Task requirements. From the records below, extract only the lines running from the line with "A model of the" to the line with "structure tokens, strides", both lines included, reproducing them exactly.

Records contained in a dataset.
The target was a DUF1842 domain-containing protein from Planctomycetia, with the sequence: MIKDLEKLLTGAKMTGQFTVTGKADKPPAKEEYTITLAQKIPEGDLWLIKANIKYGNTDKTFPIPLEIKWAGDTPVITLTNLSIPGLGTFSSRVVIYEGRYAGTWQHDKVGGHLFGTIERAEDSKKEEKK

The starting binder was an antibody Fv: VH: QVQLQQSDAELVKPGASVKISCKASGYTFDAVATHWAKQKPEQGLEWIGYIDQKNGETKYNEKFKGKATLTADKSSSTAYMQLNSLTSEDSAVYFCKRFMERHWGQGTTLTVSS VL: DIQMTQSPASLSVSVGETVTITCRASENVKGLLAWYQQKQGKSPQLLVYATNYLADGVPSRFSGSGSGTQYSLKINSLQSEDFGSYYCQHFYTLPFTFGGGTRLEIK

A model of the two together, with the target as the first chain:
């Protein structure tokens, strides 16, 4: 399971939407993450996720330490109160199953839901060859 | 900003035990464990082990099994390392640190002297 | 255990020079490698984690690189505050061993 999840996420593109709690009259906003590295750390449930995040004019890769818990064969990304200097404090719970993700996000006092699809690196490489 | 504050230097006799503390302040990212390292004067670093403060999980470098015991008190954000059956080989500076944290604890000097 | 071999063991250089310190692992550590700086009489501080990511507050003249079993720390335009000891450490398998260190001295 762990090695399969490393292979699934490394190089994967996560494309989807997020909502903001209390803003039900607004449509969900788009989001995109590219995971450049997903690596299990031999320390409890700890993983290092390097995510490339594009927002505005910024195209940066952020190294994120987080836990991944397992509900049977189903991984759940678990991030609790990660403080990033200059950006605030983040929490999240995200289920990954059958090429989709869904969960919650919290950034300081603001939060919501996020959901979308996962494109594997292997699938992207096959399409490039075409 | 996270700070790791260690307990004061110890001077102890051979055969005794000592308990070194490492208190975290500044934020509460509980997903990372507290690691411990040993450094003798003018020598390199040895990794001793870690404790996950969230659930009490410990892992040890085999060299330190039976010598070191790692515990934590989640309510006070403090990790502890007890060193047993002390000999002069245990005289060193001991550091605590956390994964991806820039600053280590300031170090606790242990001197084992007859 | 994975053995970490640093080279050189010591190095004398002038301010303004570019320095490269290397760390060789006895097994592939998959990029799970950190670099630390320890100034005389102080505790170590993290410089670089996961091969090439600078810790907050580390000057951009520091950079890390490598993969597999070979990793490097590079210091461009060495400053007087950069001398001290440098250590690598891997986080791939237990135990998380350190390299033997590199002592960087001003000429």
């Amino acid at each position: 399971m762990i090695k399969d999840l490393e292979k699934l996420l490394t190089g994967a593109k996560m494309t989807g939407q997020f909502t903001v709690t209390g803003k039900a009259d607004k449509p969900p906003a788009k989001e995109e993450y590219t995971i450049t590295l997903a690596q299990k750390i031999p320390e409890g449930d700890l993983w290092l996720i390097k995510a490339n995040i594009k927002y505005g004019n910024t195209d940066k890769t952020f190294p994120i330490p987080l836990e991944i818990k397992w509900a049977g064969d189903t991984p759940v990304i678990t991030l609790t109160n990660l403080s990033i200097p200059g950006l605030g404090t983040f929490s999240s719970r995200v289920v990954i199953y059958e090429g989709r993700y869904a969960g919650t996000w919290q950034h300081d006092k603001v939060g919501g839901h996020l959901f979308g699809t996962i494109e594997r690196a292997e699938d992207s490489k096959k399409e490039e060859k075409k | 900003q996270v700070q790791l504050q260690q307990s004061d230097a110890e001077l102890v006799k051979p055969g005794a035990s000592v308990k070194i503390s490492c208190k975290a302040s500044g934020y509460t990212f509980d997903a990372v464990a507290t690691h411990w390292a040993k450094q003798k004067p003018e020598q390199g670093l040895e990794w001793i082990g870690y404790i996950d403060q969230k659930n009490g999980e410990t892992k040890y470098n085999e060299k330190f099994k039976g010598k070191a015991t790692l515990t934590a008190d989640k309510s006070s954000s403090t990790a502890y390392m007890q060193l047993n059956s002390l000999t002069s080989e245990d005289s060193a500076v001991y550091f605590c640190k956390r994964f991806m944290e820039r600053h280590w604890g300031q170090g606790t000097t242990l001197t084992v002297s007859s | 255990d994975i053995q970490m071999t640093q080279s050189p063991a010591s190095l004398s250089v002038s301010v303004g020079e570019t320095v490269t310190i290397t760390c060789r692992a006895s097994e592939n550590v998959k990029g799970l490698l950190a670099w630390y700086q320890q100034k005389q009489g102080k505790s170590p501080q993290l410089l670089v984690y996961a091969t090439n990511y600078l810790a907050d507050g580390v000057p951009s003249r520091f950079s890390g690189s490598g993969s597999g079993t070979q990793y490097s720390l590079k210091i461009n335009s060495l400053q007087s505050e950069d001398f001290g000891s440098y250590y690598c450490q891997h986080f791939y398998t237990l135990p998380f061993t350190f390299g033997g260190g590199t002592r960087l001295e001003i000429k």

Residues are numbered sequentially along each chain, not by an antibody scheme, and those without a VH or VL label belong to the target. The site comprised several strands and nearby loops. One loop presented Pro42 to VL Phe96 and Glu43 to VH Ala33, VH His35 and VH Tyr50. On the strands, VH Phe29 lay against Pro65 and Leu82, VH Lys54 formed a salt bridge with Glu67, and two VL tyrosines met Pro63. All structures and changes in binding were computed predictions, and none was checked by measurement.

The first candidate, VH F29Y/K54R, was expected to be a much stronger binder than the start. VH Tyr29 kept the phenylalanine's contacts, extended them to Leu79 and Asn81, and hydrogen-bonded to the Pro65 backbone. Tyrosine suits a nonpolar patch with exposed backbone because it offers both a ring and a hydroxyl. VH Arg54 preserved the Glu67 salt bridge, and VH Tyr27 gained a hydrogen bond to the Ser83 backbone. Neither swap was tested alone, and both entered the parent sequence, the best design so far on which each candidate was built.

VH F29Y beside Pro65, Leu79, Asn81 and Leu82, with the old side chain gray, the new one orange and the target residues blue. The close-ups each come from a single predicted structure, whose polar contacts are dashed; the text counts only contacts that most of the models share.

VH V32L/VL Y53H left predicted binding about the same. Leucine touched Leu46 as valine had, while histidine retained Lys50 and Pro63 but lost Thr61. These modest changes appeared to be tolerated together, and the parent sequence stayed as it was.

Expected answer.
A model of the two together, with the target as the first chain:
């Protein structure tokens, strides 16, 4: 399971939407993450996720330490109160199953839901060859 | 900003035990464990082990099994390392640190002297 | 255990020079490698984690690189505050061993 999840996420593109709690009259906003590295750390449930995040004019890769818990064969990304200097404090719970993700996000006092699809690196490489 | 504050230097006799503390302040990212390292004067670093403060999980470098015991008190954000059956080989500076944290604890000097 | 071999063991250089310190692992550590700086009489501080990511507050003249079993720390335009000891450490398998260190001295 762990090695399969490393292979699934490394190089994967996560494309989807997020909502903001209390803003039900607004449509969900788009989001995109590219995971450049997903690596299990031999320390409890700890993983290092390097995510490339594009927002505005910024195209940066952020190294994120987080836990991944397992509900049977189903991984759940678990991030609790990660403080990033200059950006605030983040929490999240995200289920990954059958090429989709869904969960919650919290950034300081603001939060919501996020959901979308996962494109594997292997699938992207096959399409490039075409 | 996270700070790791260690307990004061110890001077102890051979055969005794000592308990070194490492208190975290500044934020509460509980997903990372507290690691411990040993450094003798003018020598390199040895990794001793870690404790996950969230659930009490410990892992040890085999060299330190039976010598070191790692515990934590989640309510006070403090990790502890007890060193047993002390000999002069245990005289060193001991550091605590956390994964991806820039600053280590300031170090606790242990001197084992007859 | 994975053995970490640093080279050189010591190095004398002038301010303004570019320095490269290397760390060789006895097994592939998959990029799970950190670099630390320890100034005389102080505790170590993290410089670089996961091969090439600078810790907050580390000057951009520091950079890390490598993969597999070979990793490097590079210091461009060495400053007087950069001398001290440098250590690598891997986080791939237990135990998380350190390299033997590199002592960087001003000429």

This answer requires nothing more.